[MATERIAL SHOWN]:
+---+
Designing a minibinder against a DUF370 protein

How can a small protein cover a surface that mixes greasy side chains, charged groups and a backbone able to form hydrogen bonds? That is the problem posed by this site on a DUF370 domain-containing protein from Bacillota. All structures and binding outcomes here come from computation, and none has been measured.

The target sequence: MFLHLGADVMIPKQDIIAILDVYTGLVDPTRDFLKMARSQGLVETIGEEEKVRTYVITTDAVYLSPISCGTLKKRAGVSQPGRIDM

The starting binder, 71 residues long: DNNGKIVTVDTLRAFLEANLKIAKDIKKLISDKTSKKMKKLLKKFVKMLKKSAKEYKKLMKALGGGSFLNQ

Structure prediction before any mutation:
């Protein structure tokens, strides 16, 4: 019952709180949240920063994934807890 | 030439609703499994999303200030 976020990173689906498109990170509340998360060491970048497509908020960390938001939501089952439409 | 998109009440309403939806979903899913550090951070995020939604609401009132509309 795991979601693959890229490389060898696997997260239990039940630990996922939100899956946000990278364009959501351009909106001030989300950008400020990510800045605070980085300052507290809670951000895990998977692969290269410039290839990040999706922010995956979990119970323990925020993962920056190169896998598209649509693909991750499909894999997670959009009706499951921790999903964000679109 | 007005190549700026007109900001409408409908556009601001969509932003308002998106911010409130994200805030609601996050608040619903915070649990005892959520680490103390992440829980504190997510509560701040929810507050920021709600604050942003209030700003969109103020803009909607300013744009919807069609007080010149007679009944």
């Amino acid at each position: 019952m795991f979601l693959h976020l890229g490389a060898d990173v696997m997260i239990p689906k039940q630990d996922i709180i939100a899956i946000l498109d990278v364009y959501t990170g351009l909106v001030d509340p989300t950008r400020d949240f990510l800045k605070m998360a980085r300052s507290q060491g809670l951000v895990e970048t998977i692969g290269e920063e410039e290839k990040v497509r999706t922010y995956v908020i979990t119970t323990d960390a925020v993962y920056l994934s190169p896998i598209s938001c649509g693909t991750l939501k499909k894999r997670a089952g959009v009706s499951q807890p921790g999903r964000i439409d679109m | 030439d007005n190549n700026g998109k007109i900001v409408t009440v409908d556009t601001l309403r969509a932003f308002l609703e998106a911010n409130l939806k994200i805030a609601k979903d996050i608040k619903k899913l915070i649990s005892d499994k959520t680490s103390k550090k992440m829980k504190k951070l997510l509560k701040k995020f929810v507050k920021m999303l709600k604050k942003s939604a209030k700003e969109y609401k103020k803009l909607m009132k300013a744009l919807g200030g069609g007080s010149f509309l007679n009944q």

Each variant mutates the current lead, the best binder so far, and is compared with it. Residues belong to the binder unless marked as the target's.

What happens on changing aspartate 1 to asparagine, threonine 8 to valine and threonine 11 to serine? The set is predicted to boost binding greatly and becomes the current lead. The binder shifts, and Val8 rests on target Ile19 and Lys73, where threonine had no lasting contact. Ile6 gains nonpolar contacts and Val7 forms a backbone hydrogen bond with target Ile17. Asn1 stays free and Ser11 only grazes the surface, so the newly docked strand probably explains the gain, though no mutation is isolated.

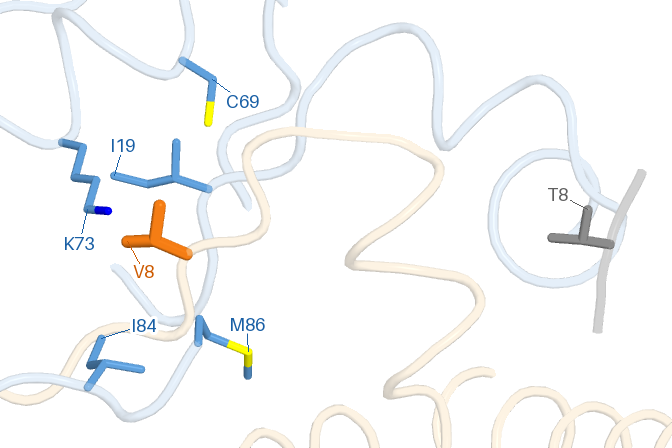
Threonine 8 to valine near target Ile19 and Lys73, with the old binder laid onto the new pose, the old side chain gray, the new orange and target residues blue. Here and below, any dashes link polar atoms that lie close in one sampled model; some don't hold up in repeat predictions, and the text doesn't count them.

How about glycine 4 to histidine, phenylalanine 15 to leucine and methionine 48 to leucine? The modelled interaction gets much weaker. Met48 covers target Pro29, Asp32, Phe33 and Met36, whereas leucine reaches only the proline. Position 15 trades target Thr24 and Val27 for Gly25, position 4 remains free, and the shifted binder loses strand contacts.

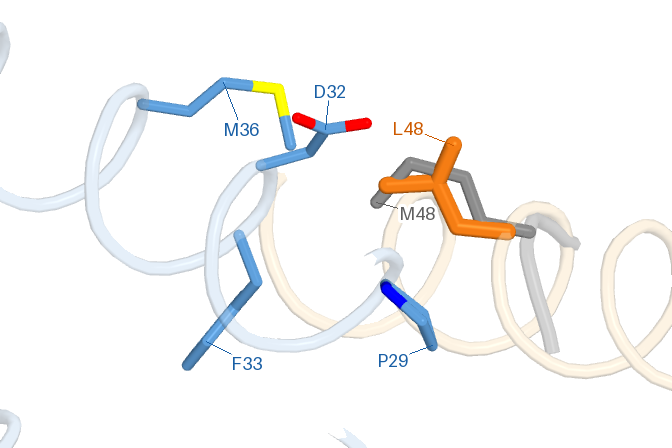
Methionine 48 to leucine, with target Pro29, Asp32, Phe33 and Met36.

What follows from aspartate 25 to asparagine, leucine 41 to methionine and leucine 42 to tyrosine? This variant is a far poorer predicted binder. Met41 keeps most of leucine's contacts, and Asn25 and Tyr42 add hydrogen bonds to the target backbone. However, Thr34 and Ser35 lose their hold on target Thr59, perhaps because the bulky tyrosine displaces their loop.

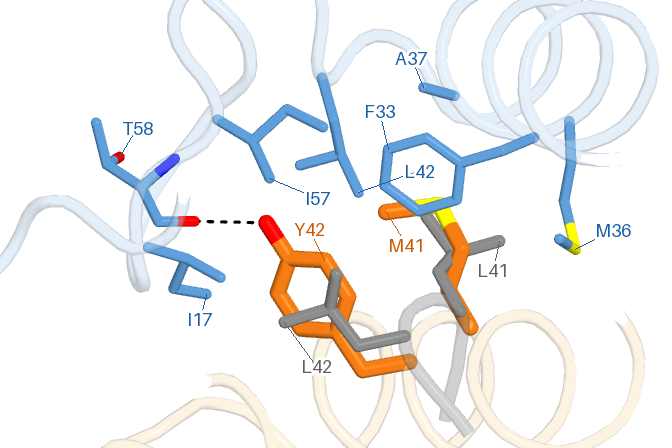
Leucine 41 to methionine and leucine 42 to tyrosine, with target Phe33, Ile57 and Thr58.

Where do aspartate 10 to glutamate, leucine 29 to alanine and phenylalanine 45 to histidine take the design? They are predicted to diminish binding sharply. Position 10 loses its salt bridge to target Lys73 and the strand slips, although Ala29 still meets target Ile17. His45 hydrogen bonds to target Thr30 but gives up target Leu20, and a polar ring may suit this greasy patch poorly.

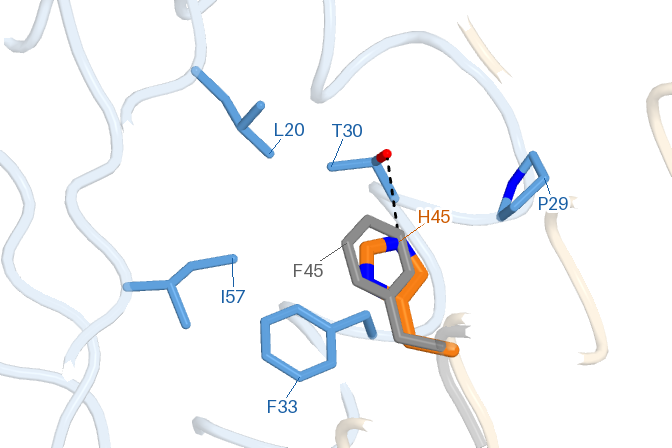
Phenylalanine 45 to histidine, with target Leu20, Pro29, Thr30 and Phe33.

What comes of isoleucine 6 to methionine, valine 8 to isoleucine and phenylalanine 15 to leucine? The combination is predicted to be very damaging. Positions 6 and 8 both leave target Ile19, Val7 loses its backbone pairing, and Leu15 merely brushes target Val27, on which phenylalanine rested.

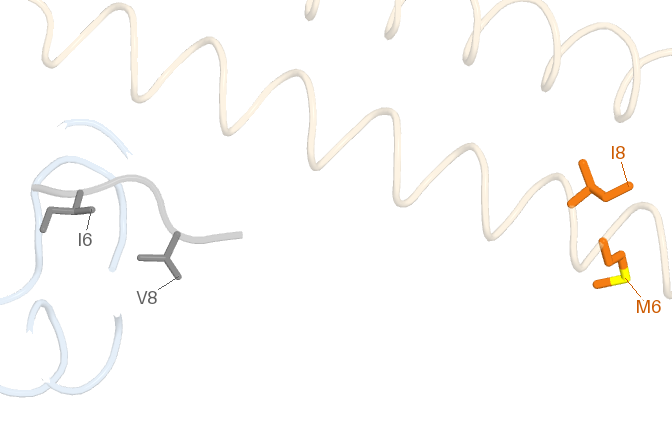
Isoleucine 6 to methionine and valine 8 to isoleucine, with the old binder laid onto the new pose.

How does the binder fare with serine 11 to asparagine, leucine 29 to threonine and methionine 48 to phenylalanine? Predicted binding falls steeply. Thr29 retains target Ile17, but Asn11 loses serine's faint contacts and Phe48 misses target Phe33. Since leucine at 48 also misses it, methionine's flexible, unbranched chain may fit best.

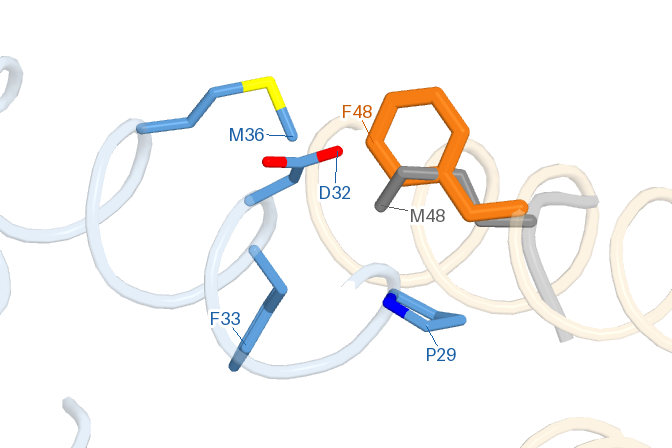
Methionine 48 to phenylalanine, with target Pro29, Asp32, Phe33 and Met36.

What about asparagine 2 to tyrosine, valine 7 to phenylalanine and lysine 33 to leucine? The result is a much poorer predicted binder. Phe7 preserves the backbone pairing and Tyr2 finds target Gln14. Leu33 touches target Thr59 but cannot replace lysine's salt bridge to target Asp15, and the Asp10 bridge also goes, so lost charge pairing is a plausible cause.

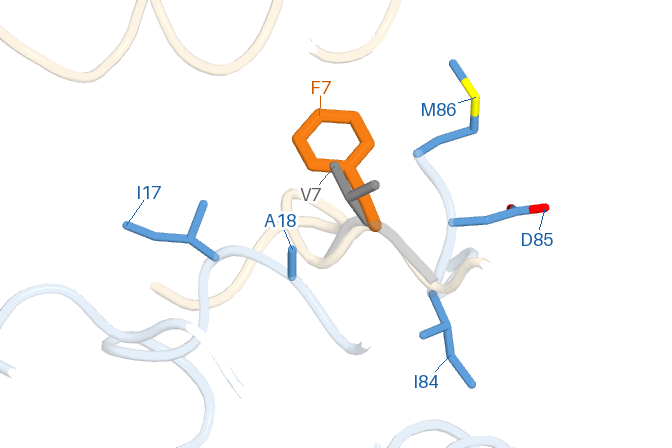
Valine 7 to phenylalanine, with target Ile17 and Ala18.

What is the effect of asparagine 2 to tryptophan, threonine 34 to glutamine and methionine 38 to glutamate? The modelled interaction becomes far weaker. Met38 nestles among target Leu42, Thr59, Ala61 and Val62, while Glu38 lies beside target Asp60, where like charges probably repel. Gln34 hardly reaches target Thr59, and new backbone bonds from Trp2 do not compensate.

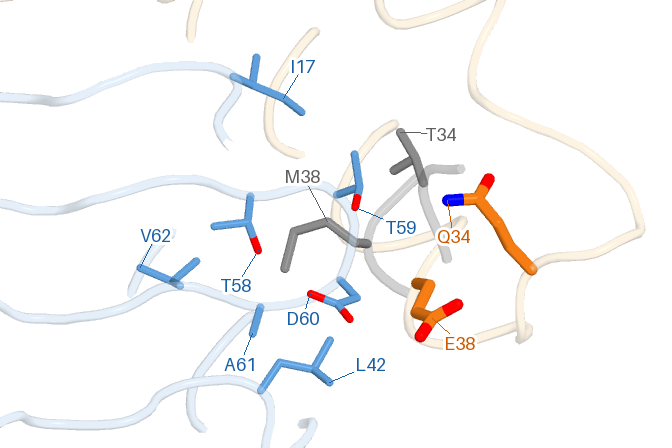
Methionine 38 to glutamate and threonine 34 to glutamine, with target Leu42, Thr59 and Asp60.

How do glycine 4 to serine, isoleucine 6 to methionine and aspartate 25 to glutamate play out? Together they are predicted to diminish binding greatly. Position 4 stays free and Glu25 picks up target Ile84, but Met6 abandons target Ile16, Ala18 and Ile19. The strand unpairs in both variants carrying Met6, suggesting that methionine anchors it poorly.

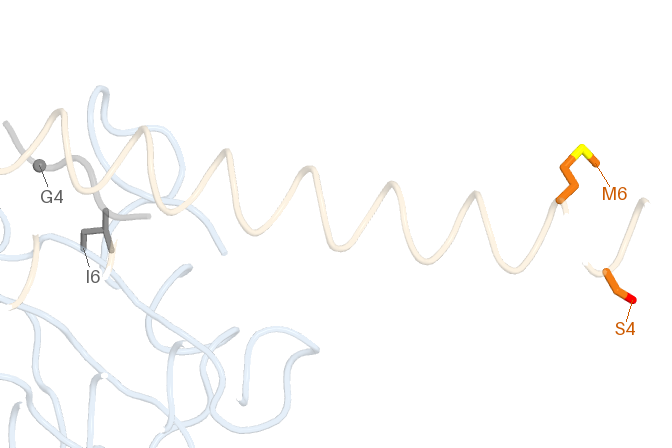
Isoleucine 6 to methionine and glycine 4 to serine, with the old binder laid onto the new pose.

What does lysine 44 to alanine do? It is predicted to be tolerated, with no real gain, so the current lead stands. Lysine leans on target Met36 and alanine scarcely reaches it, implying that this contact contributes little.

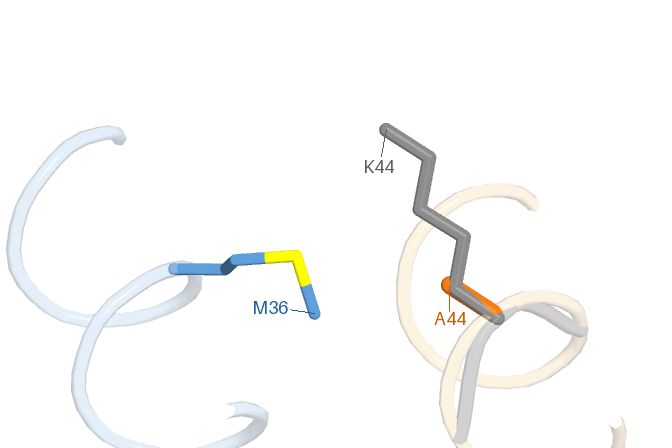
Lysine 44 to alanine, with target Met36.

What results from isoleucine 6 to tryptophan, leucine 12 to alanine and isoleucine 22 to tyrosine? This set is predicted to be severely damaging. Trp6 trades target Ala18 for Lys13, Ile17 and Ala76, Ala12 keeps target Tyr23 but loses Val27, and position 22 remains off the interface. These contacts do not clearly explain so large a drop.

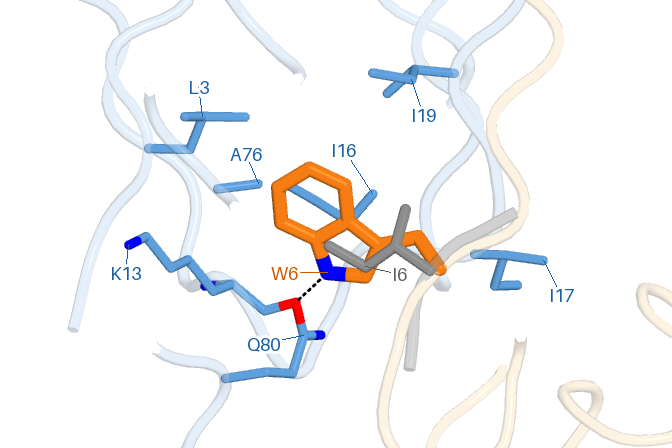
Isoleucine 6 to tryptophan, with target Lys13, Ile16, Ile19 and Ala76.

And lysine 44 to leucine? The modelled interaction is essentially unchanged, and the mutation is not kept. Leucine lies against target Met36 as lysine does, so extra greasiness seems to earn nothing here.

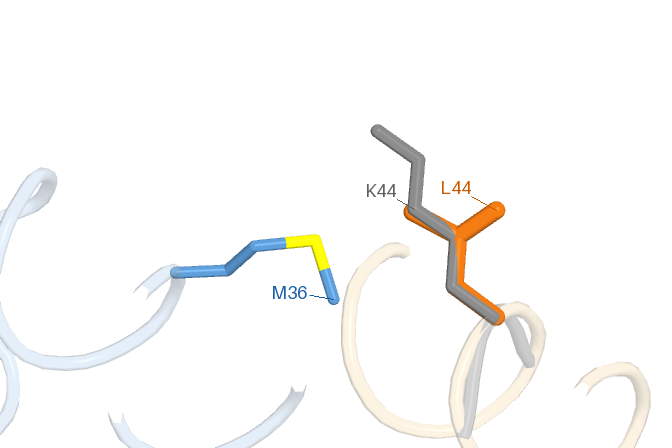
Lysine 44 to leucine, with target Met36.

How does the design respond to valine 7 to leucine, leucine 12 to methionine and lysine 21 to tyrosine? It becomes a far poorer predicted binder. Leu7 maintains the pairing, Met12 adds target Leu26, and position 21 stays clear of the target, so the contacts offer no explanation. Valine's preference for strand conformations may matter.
+---+
[EXERCISE OBJECTIVE]: Scan the records for the string "both" and report each line where it occurs.

[TASK RESULT]:
What comes of isoleucine 6 to methionine, valine 8 to isoleucine and phenylalanine 15 to leucine? The combination is predicted to be very damaging. Positions 6 and 8 both leave target Ile19, Val7 loses its backbone pairing, and Leu15 merely brushes target Val27, on which phenylalanine rested.
How do glycine 4 to serine, isoleucine 6 to methionine and aspartate 25 to glutamate play out? Together they are predicted to diminish binding greatly. Position 4 stays free and Glu25 picks up target Ile84, but Met6 abandons target Ile16, Ala18 and Ile19. The strand unpairs in both variants carrying Met6, suggesting that methionine anchors it poorly.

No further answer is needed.